Glands of Drosera absorb and transport nutrients from captured prey, but the mechanism and dynamics remain unclear. In this study, we offered animal proteins in the form of fluorescent albumin (FITC-BSA) and observed the reactions of the glands by live cell imaging and fluorescence microscopy. The ultrastructure of these highly dynamic processes was also assessed in high-pressure frozen and freeze substituted (HPF-FS) cells. HPF-FS yielded excellent preservation of the cytoplasm of all cell types, although the cytosol looked different in gland cells as compared to endodermoid and stalk cells. Especially prominent were the ER and its contacts with the plasma membrane, plasmodesmata, and other organelles as well as continuities between organelles. Also distinct were actin microfilaments in association with ER and organelles. Application of FITC-BSA to glands caused the formation of fluorescent endosomes that pinched off the plasma membrane. Endosomes fused to larger aggregates, and accumulated in the bulk cytoplasm around the nucleus. They did not fuse with the cell sap vacuole but remained for at least three days; in addition, fluorescent vesicles also proceeded through endodermoid and transfer cells to the epidermal and parenchymal cells of the tentacle stalk.

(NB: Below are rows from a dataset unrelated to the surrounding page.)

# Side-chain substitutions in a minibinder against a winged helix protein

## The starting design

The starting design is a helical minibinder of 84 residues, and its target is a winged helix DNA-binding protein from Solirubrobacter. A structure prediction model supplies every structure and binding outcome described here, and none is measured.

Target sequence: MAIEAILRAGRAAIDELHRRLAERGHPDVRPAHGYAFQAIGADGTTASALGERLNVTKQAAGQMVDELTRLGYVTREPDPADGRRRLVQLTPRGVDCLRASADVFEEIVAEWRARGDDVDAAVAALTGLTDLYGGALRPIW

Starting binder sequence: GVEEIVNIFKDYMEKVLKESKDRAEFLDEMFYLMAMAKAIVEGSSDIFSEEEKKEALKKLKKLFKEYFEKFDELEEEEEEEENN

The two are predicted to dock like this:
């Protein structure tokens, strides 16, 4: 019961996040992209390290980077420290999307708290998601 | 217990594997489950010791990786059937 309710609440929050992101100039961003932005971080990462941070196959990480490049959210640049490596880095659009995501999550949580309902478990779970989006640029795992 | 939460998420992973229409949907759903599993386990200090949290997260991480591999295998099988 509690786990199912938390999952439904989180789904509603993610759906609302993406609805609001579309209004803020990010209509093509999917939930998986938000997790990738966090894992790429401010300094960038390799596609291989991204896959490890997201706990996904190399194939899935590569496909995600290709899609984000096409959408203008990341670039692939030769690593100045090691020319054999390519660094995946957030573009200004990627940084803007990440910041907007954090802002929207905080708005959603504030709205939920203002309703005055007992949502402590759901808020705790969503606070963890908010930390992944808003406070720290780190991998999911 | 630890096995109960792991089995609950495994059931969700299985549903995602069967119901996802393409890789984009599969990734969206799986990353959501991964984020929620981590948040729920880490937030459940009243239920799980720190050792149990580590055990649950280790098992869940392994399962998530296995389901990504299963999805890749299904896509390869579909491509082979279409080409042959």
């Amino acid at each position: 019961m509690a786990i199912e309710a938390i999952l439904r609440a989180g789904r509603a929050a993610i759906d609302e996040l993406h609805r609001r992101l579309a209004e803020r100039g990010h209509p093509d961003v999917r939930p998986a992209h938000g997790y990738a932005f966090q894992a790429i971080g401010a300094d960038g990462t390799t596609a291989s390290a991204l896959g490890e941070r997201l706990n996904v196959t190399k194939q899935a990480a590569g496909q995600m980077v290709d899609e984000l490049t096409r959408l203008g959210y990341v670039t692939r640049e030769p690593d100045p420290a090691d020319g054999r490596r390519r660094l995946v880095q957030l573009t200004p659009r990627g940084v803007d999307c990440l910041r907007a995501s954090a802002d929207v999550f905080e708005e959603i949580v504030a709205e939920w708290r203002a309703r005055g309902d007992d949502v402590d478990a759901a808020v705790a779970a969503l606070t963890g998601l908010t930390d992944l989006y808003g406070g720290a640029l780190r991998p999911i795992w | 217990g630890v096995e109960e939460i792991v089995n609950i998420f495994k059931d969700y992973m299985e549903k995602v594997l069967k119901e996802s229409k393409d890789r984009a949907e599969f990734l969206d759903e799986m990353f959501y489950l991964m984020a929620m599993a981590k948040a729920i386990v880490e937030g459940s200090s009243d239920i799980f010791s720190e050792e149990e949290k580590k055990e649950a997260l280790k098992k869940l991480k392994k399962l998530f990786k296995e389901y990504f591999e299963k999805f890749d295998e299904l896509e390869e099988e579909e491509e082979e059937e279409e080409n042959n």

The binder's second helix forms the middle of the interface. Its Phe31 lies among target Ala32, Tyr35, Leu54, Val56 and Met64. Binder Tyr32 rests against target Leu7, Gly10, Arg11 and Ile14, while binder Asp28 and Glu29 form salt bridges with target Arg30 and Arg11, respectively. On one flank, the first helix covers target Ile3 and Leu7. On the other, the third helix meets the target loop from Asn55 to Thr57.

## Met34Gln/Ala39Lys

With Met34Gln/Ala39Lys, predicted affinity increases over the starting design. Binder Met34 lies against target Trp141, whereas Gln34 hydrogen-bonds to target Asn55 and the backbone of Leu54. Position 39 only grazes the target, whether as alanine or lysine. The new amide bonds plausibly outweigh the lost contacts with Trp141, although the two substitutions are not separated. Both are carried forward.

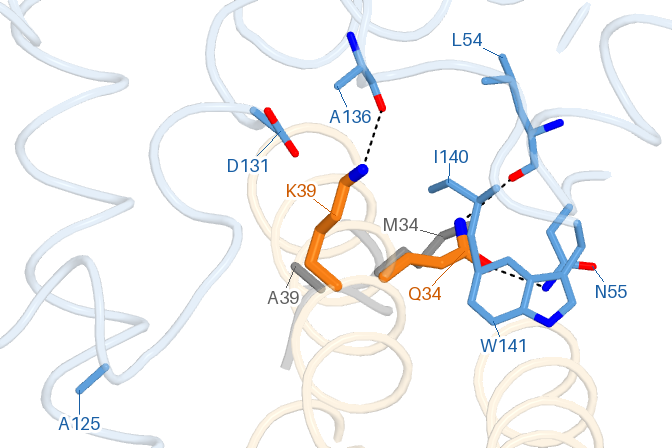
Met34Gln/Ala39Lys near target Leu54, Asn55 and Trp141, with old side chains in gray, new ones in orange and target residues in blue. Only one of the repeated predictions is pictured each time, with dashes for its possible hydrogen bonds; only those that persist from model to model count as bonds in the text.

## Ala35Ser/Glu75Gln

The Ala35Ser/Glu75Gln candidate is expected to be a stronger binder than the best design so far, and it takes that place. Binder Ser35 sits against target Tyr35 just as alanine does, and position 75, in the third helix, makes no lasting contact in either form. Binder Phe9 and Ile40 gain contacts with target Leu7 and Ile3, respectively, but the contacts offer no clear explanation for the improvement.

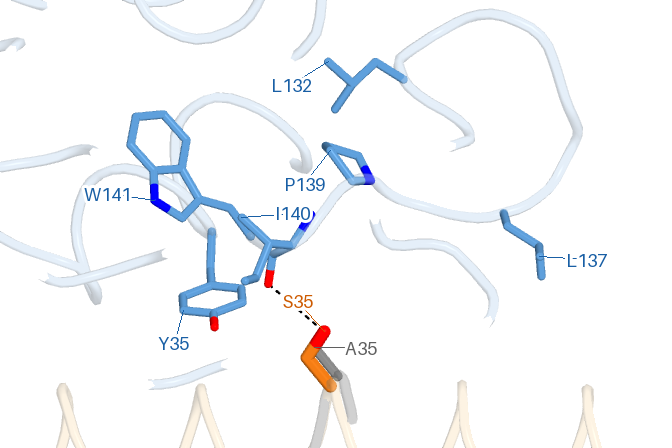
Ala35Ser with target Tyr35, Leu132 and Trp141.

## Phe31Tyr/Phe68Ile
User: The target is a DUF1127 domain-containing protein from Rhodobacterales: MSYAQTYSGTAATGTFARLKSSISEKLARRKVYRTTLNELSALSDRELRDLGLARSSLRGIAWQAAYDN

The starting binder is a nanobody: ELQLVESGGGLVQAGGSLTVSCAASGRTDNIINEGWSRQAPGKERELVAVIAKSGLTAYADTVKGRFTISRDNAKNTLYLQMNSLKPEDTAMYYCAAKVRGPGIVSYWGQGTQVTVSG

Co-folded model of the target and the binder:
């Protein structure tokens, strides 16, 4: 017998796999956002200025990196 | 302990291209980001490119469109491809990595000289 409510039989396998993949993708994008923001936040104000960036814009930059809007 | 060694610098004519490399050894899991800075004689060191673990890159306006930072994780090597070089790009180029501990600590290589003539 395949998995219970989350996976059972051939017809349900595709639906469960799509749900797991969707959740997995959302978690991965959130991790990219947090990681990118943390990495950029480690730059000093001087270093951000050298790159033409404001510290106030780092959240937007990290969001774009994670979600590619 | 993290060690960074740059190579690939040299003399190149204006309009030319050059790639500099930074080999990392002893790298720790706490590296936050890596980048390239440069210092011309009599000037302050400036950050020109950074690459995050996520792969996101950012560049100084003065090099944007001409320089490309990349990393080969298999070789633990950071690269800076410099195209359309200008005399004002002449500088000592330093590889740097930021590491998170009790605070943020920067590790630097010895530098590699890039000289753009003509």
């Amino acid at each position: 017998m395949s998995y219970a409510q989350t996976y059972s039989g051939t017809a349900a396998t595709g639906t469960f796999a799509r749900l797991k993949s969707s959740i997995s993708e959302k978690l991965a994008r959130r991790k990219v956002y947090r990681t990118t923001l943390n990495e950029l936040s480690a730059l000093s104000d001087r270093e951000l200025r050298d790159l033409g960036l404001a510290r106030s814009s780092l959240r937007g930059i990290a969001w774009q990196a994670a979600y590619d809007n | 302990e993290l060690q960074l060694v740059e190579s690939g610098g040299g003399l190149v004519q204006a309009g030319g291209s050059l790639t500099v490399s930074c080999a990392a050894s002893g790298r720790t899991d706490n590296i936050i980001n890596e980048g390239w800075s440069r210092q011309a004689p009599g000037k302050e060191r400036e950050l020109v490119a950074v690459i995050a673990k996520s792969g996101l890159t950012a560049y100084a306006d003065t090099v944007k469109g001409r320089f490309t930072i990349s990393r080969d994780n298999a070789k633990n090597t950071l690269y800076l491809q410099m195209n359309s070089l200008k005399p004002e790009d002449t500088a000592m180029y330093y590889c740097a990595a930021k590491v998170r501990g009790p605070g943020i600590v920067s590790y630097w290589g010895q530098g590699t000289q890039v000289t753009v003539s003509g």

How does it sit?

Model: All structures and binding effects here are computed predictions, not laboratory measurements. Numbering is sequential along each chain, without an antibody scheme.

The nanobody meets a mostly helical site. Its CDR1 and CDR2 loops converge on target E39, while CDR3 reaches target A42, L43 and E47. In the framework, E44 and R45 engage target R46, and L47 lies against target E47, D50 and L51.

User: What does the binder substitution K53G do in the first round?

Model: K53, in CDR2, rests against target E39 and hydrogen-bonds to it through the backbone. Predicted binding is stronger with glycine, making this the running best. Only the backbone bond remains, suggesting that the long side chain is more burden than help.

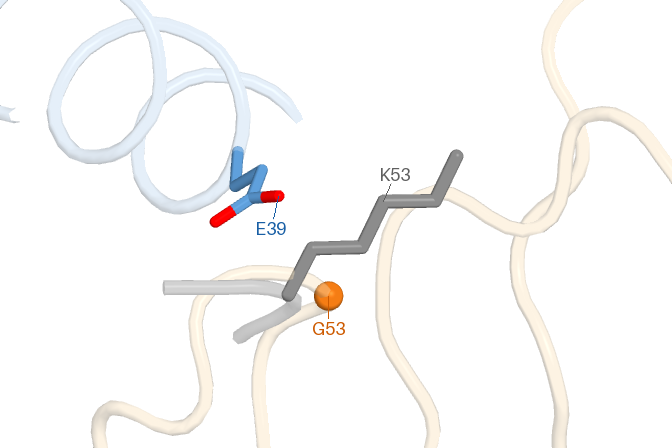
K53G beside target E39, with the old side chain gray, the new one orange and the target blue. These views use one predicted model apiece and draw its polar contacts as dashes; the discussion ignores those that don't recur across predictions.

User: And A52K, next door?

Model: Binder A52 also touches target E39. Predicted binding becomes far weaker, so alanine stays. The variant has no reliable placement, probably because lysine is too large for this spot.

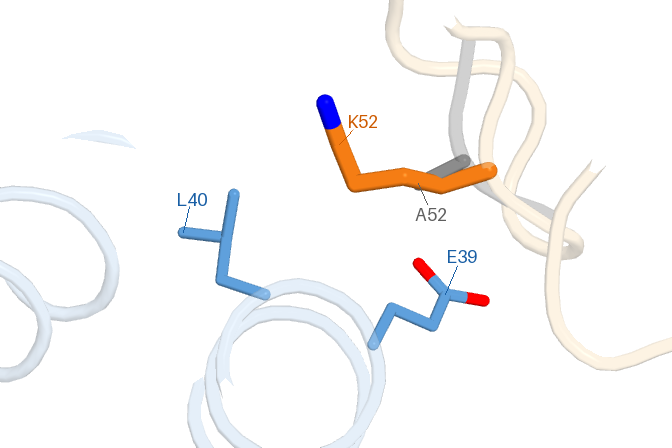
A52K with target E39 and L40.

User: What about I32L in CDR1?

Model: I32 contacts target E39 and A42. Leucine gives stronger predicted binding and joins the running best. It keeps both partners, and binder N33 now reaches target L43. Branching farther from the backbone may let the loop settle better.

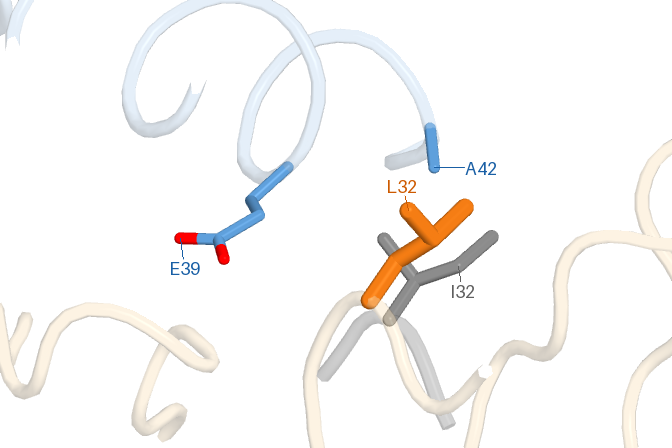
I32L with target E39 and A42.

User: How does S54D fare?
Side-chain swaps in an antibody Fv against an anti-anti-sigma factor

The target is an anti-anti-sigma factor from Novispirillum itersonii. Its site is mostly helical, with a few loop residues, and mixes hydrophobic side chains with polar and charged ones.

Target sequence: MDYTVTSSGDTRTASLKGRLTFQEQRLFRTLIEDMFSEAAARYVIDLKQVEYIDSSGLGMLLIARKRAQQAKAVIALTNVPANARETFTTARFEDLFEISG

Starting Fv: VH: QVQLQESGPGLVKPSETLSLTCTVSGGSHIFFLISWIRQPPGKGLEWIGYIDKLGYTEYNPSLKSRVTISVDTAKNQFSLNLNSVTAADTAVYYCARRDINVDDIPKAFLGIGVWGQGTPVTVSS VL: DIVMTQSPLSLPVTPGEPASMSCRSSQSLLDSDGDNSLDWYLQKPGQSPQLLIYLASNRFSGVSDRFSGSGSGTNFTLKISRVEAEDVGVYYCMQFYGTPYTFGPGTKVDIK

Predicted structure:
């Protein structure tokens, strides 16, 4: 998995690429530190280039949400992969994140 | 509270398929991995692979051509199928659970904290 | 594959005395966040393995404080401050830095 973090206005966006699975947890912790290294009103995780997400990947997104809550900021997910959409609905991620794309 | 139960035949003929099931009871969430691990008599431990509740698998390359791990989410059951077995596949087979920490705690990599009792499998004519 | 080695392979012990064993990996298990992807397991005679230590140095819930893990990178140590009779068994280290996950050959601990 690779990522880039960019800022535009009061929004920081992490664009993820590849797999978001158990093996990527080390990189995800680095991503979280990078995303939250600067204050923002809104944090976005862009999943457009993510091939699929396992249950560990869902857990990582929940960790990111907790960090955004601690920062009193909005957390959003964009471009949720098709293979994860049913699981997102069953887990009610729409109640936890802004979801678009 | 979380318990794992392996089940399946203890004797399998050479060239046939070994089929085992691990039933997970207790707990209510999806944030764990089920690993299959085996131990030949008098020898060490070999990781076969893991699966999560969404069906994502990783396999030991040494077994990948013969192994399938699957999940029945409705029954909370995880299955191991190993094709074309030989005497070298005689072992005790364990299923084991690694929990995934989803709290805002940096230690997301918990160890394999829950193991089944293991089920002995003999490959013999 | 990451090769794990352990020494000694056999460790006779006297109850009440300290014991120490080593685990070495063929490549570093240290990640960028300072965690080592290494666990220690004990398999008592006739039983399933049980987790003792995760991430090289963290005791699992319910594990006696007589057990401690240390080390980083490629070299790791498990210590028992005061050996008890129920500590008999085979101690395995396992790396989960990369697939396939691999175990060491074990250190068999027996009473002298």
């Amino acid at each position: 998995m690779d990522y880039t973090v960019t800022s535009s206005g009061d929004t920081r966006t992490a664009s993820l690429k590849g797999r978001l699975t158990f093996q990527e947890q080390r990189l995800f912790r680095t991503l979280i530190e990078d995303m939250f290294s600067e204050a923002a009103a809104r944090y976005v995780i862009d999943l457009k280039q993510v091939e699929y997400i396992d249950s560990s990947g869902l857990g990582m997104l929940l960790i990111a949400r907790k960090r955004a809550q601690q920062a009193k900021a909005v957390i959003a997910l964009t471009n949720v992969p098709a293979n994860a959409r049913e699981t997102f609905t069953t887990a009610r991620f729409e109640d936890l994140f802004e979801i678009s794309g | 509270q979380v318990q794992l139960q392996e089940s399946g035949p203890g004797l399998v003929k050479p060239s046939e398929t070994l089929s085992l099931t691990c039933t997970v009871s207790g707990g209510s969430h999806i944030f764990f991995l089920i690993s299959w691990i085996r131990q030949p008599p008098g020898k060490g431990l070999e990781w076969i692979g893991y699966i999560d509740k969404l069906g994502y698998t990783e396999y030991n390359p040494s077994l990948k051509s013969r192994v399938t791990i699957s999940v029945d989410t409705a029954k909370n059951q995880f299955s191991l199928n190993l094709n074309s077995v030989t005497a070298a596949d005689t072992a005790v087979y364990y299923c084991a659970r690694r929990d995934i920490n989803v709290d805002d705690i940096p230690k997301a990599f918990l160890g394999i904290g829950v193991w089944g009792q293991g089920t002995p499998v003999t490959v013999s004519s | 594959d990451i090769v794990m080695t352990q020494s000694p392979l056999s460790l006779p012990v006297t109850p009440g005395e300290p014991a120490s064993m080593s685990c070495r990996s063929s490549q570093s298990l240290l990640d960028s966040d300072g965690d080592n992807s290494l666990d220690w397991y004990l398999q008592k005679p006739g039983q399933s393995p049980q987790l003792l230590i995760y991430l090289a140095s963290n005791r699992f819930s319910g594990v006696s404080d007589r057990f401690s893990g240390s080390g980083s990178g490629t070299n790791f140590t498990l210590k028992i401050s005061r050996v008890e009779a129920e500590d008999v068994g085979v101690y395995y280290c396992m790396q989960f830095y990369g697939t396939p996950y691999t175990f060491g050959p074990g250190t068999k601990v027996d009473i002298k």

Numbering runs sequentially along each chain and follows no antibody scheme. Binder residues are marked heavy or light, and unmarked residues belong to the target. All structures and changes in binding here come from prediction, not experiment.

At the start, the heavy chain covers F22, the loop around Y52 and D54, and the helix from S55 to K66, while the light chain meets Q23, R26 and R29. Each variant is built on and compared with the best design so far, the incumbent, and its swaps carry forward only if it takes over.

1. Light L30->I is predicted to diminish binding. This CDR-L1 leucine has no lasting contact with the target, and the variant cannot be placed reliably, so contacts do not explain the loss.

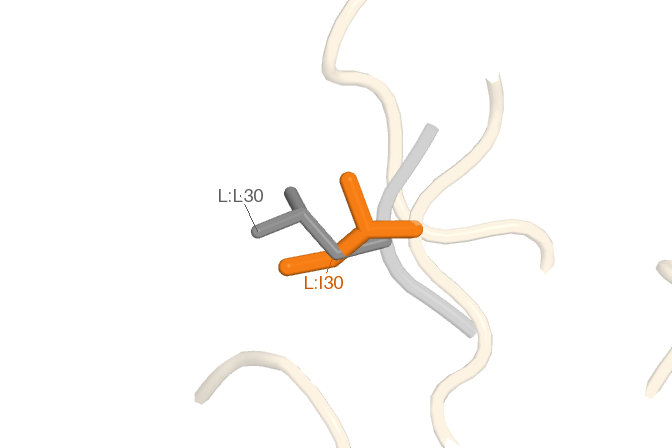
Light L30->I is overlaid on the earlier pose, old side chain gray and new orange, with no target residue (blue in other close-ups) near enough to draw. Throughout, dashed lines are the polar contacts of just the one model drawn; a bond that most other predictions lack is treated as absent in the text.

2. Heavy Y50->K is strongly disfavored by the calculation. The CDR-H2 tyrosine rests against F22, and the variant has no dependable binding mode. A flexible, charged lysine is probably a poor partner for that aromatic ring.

茅膏菜腺从捕获的猎物中吸收和运输营养物质，但机制和动力学仍不清楚。在这项研究中，我们提供了荧光白蛋白 (FITC-BSA) 形式的动物蛋白，并通过活细胞成像和荧光显微镜观察了腺体的反应。这些高度动态过程的超微结构也在高压冷冻和冷冻替代 (HPF-FS) 细胞中进行了评估。HPF-FS 对所有细胞类型的细胞质进行了极好的保存，尽管与内皮样细胞和茎细胞相比，腺细胞中的细胞质看起来不同。特别突出的是 ER 及其与质膜、胞间连丝和其他细胞器的接触以及细胞器之间的连续性。与 ER 和细胞器相关的肌动蛋白微丝也不同。将 FITC-BSA 应用于腺体导致形成夹断质膜的荧光内体。内体融合成更大的聚集体，并在细胞核周围的大量细胞质中积累。它们没有与细胞液泡融合，但至少保留了三天；此外，荧光囊泡还通过内皮样细胞转移到触手柄的表皮和实质细胞。